Las fiestas fueron pasando con parsimonia, aunque no tan lentas como les hubiera gustado a los niños de la escuela. Llegó el día de Reyes. Iba a comenzar la Santa Misa cuando la hermana Francisca, toda asustada, fue en busca de la madre superiora:

  • Madre, ¡el Niño Jesús no está en el Belén!

La madre superiora y Sor Francisca fueron a ver al sacerdote que se estaba revistiendo para la Misa:

  • Padre, ¿sabe usted algo del Niño Jesús?

A lo que el Padre respondió:

  • Lo habitual. Lo que nos dicen los evangelios.
  • No, padre. Queremos decir que el Niño Jesús no está en el Nacimiento. ¡Parece ser que lo han robado!

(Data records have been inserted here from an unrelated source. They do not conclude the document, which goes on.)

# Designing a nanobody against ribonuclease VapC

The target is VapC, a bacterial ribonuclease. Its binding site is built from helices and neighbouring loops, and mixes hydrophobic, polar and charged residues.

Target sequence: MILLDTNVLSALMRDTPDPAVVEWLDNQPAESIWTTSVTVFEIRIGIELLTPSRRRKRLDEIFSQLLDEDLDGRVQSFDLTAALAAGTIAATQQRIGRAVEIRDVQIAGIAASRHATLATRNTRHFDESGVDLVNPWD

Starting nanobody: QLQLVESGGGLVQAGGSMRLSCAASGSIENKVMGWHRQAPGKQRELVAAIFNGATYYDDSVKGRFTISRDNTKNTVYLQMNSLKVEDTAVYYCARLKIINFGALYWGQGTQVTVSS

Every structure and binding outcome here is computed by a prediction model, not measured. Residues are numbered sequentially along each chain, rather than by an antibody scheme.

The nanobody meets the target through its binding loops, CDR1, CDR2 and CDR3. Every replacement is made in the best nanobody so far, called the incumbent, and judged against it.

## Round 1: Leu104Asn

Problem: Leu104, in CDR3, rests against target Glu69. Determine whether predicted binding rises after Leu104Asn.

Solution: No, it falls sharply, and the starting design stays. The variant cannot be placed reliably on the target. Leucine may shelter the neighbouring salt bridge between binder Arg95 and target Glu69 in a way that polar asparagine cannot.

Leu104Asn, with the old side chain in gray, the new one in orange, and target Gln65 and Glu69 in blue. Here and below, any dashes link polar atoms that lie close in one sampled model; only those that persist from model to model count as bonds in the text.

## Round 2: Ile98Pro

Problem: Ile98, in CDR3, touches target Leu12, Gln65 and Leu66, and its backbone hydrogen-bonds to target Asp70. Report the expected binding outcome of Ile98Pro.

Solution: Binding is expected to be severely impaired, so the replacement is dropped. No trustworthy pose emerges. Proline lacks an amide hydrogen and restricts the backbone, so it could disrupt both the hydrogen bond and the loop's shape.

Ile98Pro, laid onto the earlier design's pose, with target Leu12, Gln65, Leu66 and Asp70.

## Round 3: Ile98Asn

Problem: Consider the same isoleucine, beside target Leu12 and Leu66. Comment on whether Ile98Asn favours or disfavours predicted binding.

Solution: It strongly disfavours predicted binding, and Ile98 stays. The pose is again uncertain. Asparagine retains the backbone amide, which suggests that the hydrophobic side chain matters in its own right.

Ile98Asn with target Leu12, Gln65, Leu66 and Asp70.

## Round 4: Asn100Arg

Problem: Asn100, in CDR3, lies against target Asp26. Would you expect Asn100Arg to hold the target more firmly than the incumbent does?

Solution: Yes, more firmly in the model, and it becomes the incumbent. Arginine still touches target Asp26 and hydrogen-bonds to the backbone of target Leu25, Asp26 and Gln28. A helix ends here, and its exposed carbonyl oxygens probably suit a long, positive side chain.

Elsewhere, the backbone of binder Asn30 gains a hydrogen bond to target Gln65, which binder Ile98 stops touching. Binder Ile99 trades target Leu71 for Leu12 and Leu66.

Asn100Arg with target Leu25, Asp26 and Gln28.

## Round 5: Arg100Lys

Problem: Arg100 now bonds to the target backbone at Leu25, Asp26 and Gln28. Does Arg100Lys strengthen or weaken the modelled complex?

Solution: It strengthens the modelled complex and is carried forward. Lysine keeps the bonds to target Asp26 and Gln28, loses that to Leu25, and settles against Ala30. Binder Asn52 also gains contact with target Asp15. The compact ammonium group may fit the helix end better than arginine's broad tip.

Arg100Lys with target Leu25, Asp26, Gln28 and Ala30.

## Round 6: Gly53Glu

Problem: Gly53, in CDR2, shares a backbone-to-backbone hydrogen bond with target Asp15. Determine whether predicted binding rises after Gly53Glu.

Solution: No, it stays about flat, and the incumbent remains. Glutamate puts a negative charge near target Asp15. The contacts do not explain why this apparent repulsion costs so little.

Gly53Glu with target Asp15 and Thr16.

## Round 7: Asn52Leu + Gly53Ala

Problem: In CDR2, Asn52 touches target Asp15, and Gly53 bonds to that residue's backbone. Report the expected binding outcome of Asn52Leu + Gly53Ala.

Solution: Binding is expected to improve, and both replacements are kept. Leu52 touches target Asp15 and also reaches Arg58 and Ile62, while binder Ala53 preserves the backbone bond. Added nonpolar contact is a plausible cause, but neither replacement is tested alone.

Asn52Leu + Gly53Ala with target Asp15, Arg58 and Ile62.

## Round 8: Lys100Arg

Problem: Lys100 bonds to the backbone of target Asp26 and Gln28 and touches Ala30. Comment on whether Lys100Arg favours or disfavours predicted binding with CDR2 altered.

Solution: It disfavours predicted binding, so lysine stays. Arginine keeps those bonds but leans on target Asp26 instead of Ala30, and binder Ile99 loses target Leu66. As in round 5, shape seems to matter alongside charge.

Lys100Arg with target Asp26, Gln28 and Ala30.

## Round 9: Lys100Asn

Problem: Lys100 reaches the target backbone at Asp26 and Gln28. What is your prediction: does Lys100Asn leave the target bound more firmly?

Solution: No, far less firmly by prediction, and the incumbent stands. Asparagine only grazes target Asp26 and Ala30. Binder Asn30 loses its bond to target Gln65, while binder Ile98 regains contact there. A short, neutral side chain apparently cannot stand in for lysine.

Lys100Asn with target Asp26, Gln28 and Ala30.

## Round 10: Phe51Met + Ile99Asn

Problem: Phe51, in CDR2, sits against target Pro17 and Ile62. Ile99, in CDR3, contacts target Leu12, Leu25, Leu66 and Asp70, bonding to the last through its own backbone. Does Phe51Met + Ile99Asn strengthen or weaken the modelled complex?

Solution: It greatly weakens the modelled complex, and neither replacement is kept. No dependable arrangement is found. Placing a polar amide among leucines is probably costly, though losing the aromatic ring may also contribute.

Había que buscar aunque fuera el Niño Jesús antiguo para la ceremonia, pues, como todos los años, acabada la Misa, era besado cariñosamente por todos los asistentes, desde la abuela Nicanora hasta el último hijo de la Tomasa que acababa de cumplir tres meses.

Minutos después, vuelve sor Francisca diciendo que el Niño Jesús antiguo no lo tenían, pues lo había regalado a una familia pobre que no tenían Nacimiento.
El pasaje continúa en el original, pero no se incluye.